The expected output is a copy of every line in the records with the string "strongly".
:: Input data ::
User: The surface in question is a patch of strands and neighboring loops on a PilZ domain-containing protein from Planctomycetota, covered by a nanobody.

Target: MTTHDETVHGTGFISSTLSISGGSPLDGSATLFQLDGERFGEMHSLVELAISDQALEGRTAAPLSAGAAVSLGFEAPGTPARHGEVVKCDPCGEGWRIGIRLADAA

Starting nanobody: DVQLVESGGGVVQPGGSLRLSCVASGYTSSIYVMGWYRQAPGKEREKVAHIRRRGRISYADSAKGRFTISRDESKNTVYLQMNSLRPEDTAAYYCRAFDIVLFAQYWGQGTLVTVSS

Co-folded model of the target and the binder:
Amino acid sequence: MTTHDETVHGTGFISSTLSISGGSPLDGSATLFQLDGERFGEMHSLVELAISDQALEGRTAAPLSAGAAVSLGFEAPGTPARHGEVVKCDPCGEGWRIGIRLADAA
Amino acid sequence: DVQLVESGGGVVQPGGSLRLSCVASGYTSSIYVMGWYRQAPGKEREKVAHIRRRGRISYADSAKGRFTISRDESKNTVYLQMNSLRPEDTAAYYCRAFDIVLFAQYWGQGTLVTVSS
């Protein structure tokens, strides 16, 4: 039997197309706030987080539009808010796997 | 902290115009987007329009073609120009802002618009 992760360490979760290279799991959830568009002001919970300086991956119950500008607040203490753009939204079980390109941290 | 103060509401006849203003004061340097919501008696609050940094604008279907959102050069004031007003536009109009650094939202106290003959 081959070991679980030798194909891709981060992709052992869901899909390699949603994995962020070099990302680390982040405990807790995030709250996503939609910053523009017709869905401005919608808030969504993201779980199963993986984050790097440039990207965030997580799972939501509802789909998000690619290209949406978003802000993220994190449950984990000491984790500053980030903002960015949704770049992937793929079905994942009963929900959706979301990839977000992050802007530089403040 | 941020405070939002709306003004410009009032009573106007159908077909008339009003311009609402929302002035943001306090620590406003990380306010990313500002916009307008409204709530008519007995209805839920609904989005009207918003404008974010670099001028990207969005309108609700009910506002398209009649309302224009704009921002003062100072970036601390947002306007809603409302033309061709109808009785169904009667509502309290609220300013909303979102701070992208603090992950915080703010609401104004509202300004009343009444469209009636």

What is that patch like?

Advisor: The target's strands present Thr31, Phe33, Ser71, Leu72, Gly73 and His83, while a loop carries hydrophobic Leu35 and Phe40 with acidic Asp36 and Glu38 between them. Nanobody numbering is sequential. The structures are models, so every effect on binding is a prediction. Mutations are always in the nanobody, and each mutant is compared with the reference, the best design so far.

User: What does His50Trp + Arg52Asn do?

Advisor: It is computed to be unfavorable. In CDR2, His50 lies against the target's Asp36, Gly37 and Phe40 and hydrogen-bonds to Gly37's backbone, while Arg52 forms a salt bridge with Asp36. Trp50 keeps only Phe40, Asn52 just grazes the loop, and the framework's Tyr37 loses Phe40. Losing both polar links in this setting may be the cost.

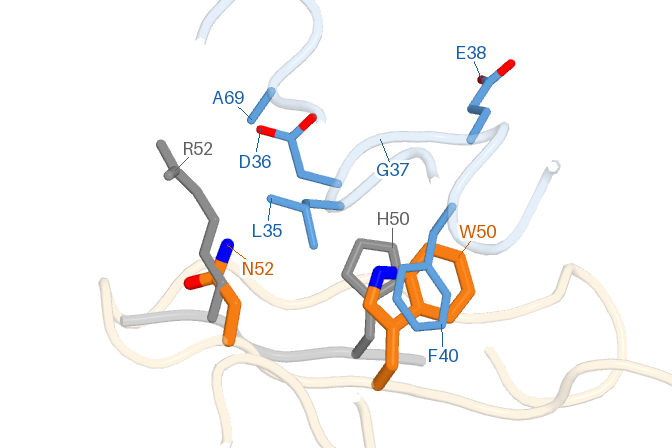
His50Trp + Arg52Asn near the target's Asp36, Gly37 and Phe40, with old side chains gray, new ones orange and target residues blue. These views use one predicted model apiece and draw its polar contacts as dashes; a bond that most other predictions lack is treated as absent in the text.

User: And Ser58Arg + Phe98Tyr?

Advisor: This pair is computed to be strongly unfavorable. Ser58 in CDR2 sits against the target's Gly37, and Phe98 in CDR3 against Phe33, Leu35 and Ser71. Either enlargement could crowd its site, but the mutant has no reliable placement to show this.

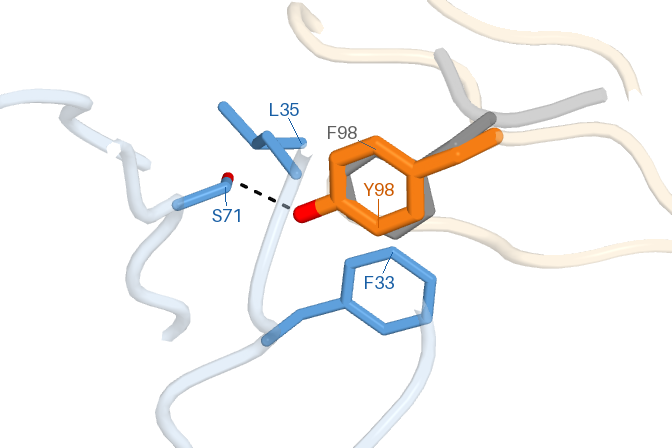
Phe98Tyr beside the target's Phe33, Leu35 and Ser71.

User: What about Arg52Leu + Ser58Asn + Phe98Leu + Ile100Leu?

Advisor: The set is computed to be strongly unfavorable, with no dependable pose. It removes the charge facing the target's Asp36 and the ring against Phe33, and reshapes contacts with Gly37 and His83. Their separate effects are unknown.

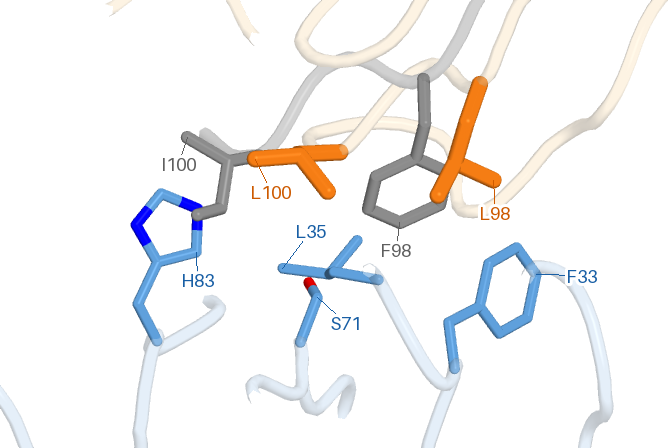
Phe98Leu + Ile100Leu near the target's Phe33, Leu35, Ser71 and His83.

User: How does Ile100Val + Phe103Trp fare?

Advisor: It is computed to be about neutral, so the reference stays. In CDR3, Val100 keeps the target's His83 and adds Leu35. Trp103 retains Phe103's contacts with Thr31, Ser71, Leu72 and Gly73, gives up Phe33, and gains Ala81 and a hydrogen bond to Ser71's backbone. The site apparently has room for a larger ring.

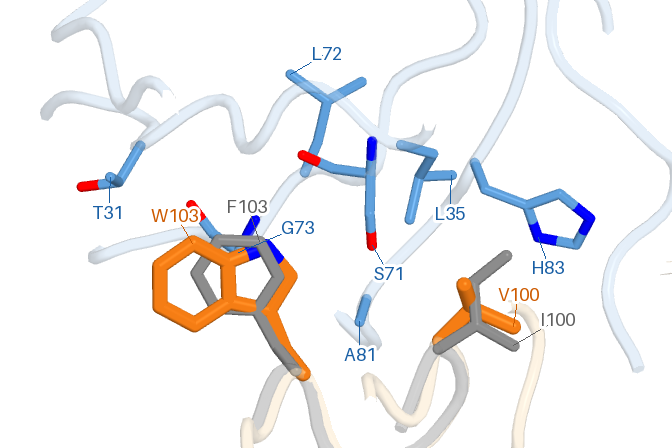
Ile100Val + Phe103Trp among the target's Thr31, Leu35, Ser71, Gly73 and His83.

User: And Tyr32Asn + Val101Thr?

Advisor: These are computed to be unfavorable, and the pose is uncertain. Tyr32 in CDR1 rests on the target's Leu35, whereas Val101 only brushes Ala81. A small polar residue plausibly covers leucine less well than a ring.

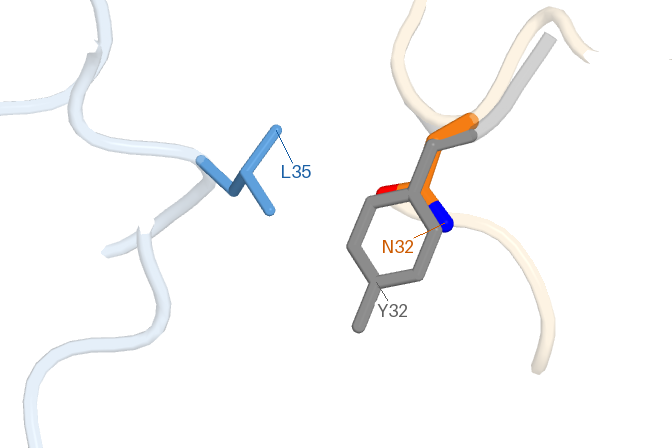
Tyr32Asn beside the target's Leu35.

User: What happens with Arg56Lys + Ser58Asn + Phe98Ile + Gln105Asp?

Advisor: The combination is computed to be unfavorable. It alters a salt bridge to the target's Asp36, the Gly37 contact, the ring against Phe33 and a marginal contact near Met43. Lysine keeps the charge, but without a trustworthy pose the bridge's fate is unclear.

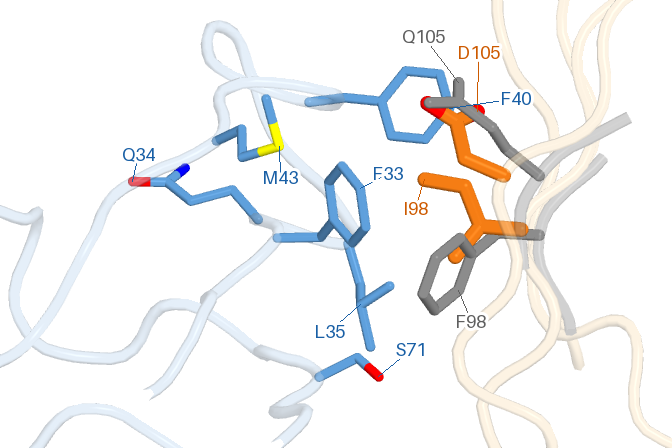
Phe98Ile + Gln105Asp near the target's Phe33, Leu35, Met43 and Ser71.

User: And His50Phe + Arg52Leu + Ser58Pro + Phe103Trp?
:::
Solution below:
Advisor: This pair is computed to be strongly unfavorable. Ser58 in CDR2 sits against the target's Gly37, and Phe98 in CDR3 against Phe33, Leu35 and Ser71. Either enlargement could crowd its site, but the mutant has no reliable placement to show this.
Advisor: The set is computed to be strongly unfavorable, with no dependable pose. It removes the charge facing the target's Asp36 and the ring against Phe33, and reshapes contacts with Gly37 and His83. Their separate effects are unknown.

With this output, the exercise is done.